Quantification of protein abundance using amino acid sequence

We used targeted quantitative mass spectrometry to measure protein abundance of metabolic and antioxidant proteins in control and skmMCAT gastrocnemius muscles as previously described22,23,55. Skyline was used to monitor and process data from each peptide56.

RNA extraction, library construction, and RNA sequencing (RNAseq)

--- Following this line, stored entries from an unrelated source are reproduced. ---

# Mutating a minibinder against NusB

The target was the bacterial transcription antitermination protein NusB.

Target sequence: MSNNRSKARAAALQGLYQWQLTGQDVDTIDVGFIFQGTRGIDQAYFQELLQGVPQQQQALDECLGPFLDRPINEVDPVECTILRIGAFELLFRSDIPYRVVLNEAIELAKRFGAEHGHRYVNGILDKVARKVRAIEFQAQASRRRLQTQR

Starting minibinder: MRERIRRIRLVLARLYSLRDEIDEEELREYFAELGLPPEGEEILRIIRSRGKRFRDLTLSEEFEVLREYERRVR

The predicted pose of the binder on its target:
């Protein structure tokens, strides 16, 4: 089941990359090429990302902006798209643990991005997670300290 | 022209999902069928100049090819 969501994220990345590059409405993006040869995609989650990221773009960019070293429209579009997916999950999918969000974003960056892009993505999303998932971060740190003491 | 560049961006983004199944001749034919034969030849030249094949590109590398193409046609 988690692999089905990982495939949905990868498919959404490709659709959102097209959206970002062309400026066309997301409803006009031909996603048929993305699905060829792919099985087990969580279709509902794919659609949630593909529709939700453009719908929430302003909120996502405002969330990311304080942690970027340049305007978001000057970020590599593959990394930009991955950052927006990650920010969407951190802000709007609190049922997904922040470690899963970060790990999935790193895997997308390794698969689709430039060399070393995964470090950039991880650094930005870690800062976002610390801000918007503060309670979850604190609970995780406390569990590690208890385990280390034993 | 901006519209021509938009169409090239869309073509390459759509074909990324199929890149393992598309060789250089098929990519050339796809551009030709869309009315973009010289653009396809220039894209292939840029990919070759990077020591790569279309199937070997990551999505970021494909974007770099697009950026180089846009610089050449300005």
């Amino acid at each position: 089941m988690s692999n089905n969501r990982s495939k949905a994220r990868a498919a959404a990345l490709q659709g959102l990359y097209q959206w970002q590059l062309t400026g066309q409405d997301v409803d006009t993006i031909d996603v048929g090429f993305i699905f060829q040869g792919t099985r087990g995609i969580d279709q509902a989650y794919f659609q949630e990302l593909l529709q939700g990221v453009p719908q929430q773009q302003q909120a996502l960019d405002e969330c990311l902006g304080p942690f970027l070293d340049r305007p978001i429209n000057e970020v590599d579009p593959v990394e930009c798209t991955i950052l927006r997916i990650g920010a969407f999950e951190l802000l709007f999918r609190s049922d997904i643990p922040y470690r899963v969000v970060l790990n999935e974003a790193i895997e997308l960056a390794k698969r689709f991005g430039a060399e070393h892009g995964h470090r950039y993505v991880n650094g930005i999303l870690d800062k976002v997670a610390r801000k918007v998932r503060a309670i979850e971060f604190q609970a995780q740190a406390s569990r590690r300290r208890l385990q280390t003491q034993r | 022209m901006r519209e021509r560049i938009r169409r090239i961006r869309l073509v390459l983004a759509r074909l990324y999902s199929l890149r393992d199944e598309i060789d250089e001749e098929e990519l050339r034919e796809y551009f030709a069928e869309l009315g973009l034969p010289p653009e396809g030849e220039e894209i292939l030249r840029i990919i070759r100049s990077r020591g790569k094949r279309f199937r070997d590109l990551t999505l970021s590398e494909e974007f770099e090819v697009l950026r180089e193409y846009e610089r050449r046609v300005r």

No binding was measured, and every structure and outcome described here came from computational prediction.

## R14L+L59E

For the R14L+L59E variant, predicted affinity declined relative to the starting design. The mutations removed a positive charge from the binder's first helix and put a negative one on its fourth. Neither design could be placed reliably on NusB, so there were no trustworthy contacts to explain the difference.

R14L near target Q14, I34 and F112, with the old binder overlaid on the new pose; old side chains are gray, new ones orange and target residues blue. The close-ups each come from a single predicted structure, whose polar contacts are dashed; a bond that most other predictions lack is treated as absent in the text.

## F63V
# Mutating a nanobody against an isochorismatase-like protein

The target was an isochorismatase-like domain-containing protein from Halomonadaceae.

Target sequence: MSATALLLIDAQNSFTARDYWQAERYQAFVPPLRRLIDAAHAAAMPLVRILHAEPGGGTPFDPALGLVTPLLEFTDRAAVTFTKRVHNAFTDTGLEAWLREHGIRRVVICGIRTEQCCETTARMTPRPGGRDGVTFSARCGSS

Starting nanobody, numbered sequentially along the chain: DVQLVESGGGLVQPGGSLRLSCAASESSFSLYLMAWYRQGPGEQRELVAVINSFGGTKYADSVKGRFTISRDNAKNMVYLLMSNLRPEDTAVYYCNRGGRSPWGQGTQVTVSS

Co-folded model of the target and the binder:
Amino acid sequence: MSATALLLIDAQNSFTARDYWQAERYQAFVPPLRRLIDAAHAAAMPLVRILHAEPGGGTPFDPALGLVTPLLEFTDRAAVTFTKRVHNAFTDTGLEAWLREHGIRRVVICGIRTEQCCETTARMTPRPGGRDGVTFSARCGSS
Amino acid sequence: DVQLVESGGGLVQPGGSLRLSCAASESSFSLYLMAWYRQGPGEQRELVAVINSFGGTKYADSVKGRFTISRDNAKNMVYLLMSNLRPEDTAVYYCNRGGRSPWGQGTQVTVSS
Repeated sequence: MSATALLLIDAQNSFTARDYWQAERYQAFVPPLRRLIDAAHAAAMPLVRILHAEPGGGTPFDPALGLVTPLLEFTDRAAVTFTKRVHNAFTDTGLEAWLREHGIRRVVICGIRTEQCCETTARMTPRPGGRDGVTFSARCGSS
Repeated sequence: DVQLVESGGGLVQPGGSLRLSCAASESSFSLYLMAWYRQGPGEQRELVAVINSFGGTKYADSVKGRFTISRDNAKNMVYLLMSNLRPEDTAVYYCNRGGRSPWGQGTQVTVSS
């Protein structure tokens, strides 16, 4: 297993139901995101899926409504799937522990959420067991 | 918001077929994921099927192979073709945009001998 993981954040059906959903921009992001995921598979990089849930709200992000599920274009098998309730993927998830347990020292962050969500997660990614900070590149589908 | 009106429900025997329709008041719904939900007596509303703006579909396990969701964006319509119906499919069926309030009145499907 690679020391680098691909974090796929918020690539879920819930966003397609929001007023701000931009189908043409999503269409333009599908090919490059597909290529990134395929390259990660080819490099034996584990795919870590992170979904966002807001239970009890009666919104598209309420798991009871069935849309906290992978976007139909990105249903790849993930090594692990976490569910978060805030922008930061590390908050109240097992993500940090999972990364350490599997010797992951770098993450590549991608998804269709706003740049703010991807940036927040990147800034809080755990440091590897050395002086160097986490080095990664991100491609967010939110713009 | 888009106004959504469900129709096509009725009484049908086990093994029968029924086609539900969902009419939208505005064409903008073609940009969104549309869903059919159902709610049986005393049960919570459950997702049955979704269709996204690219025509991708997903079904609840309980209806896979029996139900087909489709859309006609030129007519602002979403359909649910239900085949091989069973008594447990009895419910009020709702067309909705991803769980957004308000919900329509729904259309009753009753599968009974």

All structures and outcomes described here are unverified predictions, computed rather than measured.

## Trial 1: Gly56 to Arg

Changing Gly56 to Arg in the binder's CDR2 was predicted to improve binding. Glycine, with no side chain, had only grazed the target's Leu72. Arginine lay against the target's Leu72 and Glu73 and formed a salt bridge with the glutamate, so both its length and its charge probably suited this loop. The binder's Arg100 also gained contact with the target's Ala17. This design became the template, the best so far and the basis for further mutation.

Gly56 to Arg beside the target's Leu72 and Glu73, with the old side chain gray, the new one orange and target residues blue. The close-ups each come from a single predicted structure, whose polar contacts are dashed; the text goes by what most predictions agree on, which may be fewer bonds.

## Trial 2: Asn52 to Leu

Using TRIzol reagent (Invitrogen, CA, USA), total RNA was extracted from sham and denervated gastrocnemius that were collected at 0.5, 1, 2, 4, 7, and 14 days after sciatic nerve transection. The RNA integrity and concentration were first assessed using an Agilent Bioanalyzer (Agilent Technologies, Santa Clara, CA) to meet the experimental standard. The RNA samples were given to OMRF Clinical Genomics Center. Libraries were prepared using the TruSeq Stranded mRNA Library Kit (Illumina). The libraries were then sequenced on an Illumina NextSeq 500 to produce paired-end 75 base pair reads. The data collected were given to Discovery Bioinformatics Core at the Oklahoma Nathan Shock Center of Excellence in the Biology of Aging for data analysis.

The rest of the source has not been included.